Laatste wijziging: 1 april 2014, 12:49

Reuters meldde op 22 december de dood van zijn freelancer. Een kort, zakelijk bericht, dat vooral vragen opriep. Bijvoorbeeld over zijn leeftijd, die niet werd vermeld. Hij zou pas 17 jaar zijn geweest, hooguit 19. Minder­jarig dus.

Journalist Corey Pein beet zich vast in het lot van de jonge freelancer, die in Instanbul werd geboren. Om te beginnen: droeg Barakat een helm en een kogelvrij vest? En was hij door Reuters getraind voor dit soort gevaarlijk werk?
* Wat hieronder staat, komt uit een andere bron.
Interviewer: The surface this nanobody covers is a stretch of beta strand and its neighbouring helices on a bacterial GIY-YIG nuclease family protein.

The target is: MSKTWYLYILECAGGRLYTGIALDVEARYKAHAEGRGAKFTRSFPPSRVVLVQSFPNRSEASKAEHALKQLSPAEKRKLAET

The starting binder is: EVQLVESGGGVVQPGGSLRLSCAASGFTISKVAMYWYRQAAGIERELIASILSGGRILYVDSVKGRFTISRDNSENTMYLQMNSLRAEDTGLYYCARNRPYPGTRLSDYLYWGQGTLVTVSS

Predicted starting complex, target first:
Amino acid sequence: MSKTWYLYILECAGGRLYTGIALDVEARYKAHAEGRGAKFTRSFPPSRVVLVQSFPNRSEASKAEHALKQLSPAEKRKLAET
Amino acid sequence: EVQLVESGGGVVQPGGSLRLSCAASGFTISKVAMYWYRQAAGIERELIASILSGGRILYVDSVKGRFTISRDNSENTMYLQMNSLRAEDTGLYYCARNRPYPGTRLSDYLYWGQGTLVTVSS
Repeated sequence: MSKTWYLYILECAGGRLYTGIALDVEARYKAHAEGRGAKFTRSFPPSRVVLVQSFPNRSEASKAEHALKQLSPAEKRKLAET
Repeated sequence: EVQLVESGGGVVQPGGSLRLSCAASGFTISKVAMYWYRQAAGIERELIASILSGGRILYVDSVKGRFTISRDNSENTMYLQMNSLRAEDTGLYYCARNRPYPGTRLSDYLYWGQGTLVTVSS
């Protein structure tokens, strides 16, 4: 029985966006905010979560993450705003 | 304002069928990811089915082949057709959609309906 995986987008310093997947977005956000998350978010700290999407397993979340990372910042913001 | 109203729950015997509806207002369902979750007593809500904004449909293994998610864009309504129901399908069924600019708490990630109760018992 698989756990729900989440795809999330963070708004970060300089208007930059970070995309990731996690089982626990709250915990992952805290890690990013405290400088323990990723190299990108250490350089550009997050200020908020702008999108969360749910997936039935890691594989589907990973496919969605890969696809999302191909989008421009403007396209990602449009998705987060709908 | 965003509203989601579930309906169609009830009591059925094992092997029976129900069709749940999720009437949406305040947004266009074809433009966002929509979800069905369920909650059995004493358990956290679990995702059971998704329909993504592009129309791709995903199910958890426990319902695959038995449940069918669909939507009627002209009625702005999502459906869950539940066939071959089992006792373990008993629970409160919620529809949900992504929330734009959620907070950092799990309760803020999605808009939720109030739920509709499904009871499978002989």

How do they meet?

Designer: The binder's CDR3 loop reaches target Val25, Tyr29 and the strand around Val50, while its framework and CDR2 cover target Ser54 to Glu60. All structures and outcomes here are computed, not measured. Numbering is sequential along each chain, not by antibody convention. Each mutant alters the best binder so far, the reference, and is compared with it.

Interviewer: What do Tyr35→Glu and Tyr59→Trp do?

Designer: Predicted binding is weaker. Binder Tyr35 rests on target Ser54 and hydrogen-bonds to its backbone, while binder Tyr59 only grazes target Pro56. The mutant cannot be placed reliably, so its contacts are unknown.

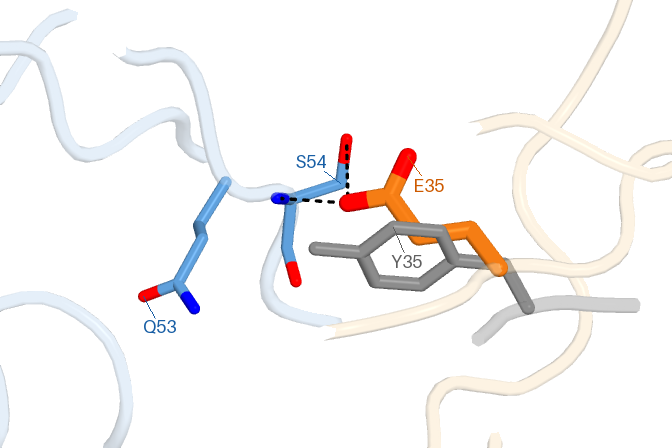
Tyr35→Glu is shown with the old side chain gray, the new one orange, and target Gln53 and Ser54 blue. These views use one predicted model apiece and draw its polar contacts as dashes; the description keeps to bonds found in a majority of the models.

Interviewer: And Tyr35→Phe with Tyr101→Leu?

Een Engelse vriendin, journalist Hannah Lucinda Smith, wilde Barakat niet mee op oorlogspad. Die verantwoordelijkheid wilde ze niet dragen, blogde ze op de dag van zijn dood. Smith zei te hopen dat Reuters niet roekeloos met hem was omgegaan. Was Barakat een freelancer, zoals Reuters berichtte? Of in vaste dienst, zoals staat te lezen op zijn Facebook-pagina. Op foto’s en video’s op internet is nergens te zien dat de fotograaf een helm droeg en een kogelvrij vest. Wel zijn er beelden van Barakat in een T-shirt in de front­linie, kruipend naast een militair, die beschut door een laag muurtje van alle kanten wordt beschoten.

Zwijgen
Er kwamen meer vragen los, toen Reuters bleef zwijgen. BBC-verslag­gever Stuart Hughes klopte ook tevergeefs aan bij Reuters voor tekst en uitleg. ‘Omwille van de veiligheid van onze fotografen in het gebied’, antwoordt Chris Artis, die bij Reuters belast is met het rekruteren van medewerkers.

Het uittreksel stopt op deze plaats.